DeepMind’s AlphaZero AI is the new champion in chess, shogi, and Go

In a paper published in The Journal Science, the DeepMind team notes that AlphaZero is an improved version of its famous AlphaGo engine. After feeding basic rules of chess, shogi, and Go, it took AlphaZero, nine hours, 12 hours, and 13 days to learn the games respectively. Then It was then pitted against the world’s best AIs for these games.
Here’s how it went:
- Chess: AlphaZero won 155 games, lost just six, and drew the rest out of 1000 against Chess master StockFish.
- Shogi: DeepMind’s AI outperformed the world champion software Elmo in 91.2 percent games.
- Go: AlphaZero beat AlphaGo in 61 percent of games.

AlphaZero used a searching method called Monte Carlo Search Tree (MCST) to determine it’s next move. This method gave it an advantage over its competitors.
In an editorial in Science magazine Chess Champion Garry Kasparov praised AlphaZero’s playing style:
(…) I admit that I was pleased to see that AlphaZero had a dynamic, open style like my own.

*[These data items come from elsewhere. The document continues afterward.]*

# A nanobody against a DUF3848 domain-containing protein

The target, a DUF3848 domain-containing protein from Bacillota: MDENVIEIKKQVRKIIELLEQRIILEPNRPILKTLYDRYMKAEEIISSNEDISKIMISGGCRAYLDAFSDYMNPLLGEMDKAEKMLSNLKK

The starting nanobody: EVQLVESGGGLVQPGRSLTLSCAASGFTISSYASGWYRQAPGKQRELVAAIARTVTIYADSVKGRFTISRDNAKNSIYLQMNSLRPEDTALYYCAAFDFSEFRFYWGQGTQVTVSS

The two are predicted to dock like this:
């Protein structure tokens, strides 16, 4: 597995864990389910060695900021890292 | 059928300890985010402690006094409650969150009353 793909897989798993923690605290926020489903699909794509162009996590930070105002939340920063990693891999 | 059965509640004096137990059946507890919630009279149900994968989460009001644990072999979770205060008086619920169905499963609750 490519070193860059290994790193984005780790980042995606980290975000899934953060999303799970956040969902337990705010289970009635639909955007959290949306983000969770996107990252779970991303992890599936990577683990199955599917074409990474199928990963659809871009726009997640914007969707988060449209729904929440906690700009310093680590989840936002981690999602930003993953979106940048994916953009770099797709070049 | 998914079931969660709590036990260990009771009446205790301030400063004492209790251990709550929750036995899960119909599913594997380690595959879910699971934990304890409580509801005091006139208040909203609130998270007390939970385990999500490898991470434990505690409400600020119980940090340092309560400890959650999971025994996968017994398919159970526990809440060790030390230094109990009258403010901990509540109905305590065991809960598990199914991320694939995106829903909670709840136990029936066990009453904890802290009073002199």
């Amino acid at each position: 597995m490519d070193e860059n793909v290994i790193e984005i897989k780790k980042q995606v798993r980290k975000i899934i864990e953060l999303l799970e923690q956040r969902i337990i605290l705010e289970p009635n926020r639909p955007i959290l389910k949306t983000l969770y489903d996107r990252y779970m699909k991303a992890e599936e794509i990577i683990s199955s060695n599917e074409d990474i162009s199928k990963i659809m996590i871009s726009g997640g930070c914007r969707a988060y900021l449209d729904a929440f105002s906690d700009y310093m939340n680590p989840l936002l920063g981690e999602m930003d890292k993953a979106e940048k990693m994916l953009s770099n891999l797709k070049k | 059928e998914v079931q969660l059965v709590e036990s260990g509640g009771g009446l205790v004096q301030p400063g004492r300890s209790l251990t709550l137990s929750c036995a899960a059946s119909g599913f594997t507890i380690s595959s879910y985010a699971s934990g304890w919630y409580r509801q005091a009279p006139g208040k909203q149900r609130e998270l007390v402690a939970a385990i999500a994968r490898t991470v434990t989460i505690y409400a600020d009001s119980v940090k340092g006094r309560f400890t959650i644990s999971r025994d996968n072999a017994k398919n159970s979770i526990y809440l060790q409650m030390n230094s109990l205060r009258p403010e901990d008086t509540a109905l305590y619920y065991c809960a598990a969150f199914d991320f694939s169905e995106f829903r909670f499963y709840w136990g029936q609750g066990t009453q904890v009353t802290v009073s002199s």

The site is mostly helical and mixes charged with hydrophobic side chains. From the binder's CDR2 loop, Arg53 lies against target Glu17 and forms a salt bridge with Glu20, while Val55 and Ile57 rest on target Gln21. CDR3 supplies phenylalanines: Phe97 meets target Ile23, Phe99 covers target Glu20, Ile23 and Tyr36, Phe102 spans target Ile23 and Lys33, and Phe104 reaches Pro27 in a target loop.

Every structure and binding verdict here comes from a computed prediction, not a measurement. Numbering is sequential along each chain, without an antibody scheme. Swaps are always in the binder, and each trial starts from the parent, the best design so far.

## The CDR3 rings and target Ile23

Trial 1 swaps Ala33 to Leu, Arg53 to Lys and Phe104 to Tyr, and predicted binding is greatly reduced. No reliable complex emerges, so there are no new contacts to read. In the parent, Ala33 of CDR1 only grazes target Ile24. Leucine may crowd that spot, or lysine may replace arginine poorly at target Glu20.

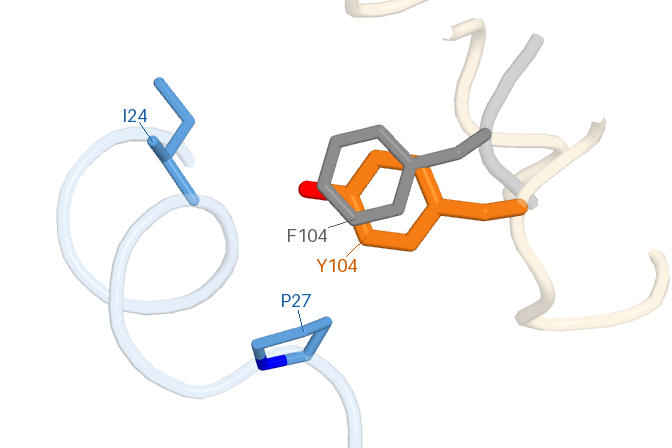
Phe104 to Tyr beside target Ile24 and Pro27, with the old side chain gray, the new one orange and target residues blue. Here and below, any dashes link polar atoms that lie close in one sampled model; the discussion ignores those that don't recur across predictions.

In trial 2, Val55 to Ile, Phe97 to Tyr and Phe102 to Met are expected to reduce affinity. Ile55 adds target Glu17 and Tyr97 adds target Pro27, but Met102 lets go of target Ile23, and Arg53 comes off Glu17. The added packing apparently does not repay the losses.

The conventional wisdom was that machines would approach perfection with endless dry maneuvering, usually leading to drawn games. But in my observation, AlphaZero prioritizes piece activity over the material, preferring positions that to my eye looked risky and aggressive.
The secret of DeepMind’s speedy learning and expertise is Google‘s 5000 Tensor Processing Units (TPU). To put that into context, A single TPU can process 100 million photos from Google Photos in a day, so AlphaZero benefits greatly from having a number of these.
Earlier this year, we saw that Open AI’s bots beat Dota 2 players. What game will AIs master next? Any guesses?